Fans of feminist history rarely get gifts from the movie industry, much less ones gift-wrapped in really snazzy paper. But we got lucky: James Ponsoldt, who directed the tremendous indie romantic tragedy Smashed and this year’s The Spectacular Now, will helm Rodham, a script from writer Young Il Kim, about Hillary Rodham Clinton’s life and work in the early ‘70s.

It’s not as if Hillary fans haven’t gotten inventive portrayals of the former first lady and secretary of state before. Emma Thompson played Susan Stanton, the riff on Rodham created for the movie adaptation of the novel Primary Colors, which painted her as someone who mortgaged her self-respect to service her husband’s ambition. And Sigourney Weaver played Elaine Barrish, a fantasy futuristic version of Hillary in last summer’s USA Network miniseries Political Animals. The show took steps toward consecrating Hillary as an empowered nerd: Barrish ditches her cheating husband after losing a presidential primary, embraces a tenure as secretary of state, plans her son’s wedding, and is deemed beautiful by shady ambassadors. Yet Weaver’s portrayal, like Thompson’s, only addressed Hillary as she existed After Bill, as if he, rather than her intellect or ambition, were the only force in her life.

Rodham’s very different time period offers up a different opportunity: to tell a story about Hillary’s work and the ambitions that have always been hers. It’s easy to forget that Hillary was a promising political commodity before she was married, so much so that she was featured flashing Coke-bottle glasses, big hair, and smarts in Life magazine in 1969. Betsey Wright, who became an important adviser to Bill Clinton, concentrated on the possibilities for Hillary’s career first.

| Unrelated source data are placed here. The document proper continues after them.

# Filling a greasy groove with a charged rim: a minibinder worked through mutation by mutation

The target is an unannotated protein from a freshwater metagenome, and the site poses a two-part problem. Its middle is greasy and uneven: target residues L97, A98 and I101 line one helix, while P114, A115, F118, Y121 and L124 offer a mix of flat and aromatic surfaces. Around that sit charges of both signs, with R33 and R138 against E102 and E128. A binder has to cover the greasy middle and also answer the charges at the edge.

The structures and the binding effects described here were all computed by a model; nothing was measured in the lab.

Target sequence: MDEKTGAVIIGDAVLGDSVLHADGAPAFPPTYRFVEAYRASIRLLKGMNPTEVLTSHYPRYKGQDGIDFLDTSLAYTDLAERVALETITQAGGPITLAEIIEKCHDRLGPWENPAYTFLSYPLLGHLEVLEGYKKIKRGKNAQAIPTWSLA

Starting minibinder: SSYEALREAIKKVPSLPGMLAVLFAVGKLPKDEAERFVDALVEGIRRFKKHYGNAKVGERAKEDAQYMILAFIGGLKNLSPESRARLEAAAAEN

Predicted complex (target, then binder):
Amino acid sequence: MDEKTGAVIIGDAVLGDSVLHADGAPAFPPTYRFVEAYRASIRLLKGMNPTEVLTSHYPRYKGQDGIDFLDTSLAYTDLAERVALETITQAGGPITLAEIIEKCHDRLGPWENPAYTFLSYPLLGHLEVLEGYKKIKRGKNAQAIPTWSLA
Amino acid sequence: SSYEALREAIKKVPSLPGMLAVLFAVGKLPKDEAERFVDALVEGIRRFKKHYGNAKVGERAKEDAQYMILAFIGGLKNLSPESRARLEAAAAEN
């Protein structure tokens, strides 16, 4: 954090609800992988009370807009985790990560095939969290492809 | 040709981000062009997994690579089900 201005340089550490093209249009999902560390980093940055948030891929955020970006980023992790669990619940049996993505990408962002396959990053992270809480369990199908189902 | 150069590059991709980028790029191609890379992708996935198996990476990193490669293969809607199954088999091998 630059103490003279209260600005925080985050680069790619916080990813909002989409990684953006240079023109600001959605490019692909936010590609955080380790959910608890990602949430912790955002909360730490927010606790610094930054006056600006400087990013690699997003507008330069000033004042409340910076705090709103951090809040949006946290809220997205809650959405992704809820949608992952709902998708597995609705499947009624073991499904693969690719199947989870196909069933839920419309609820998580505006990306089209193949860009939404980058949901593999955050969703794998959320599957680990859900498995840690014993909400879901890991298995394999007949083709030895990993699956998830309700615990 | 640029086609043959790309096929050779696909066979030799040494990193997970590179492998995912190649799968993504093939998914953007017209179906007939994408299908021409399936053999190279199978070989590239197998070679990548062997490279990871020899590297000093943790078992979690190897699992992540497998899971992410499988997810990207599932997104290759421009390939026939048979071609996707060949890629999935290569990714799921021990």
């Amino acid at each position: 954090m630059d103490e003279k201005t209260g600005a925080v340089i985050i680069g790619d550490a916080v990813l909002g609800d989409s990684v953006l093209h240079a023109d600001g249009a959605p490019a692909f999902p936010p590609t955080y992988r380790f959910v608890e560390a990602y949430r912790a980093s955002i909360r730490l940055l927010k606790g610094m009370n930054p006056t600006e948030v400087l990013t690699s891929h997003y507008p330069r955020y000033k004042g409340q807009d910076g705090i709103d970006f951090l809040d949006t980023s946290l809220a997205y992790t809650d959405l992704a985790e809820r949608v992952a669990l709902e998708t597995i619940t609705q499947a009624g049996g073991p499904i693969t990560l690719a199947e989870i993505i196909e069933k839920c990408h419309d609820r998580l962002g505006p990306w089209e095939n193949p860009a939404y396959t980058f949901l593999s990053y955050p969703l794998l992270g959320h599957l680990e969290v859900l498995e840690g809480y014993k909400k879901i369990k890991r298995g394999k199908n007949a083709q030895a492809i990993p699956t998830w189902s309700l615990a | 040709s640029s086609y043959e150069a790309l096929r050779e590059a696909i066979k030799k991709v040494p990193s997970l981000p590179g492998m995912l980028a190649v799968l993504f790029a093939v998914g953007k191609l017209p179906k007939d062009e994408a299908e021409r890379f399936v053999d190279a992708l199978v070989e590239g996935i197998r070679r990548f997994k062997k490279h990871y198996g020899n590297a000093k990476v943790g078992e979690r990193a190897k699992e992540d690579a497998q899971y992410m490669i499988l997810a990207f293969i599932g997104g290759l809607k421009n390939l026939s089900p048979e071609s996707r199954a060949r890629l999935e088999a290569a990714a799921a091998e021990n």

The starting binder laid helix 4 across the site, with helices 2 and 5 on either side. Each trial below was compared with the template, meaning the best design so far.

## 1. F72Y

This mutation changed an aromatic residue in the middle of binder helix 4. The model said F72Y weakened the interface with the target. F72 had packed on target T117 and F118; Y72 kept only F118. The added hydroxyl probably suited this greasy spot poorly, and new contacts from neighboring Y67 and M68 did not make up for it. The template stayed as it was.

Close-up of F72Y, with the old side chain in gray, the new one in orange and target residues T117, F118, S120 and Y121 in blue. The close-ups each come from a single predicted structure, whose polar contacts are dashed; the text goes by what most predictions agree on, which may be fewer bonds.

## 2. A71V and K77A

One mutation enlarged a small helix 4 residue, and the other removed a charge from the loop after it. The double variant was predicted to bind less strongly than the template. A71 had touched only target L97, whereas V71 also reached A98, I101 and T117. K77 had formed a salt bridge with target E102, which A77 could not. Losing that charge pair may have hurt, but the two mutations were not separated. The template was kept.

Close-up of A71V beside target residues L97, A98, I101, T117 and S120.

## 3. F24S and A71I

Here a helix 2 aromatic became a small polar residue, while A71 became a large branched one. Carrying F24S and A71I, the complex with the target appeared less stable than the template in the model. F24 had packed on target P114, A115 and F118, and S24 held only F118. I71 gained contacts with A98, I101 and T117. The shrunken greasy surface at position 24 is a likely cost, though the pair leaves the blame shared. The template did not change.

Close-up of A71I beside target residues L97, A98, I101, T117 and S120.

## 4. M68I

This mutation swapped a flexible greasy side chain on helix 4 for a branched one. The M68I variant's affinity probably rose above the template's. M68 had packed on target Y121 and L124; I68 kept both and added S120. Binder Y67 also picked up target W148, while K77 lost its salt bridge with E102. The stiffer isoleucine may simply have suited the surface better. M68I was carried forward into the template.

Pop-culture narratives about the Clintons also tend to ignore that Bill pursued Hillary, rather than the other way around. He followed her to a summer internship in California and repeatedly asked her to marry him. It’s about time we see a version of Hillary Clinton who gets to be smart and sexy, rather than the lesser half of two for the price of one.

Though biopics often turn into vehicles for established older men to tee up for Oscar contention, Rodham sets aside a substantive historical role for a young actress. (Might I suggest Elizabeth Olsen?) And it should allow a whole  raft of people to collectively portray an era that’s often ignored in favor of the glamour of the ‘60s. Hillary tutored future Labor Secretary Robert Reich at Yale Law School, worked for Marian Wright Edelman at the Children’s Defense Fund, collaborated with future Massachusetts Gov. William Weld on the Watergate inquiry, and passed through feminist circles at Ms. magazine and the National Women’s Political Caucus. Done right, Rodham could shine a much-needed light on the people who kept up with the hard work after the  idealism of the ‘60s wore off.  May it end up as a welcome revenge of the nerds, and of the Nerd Girl in Chief in particular.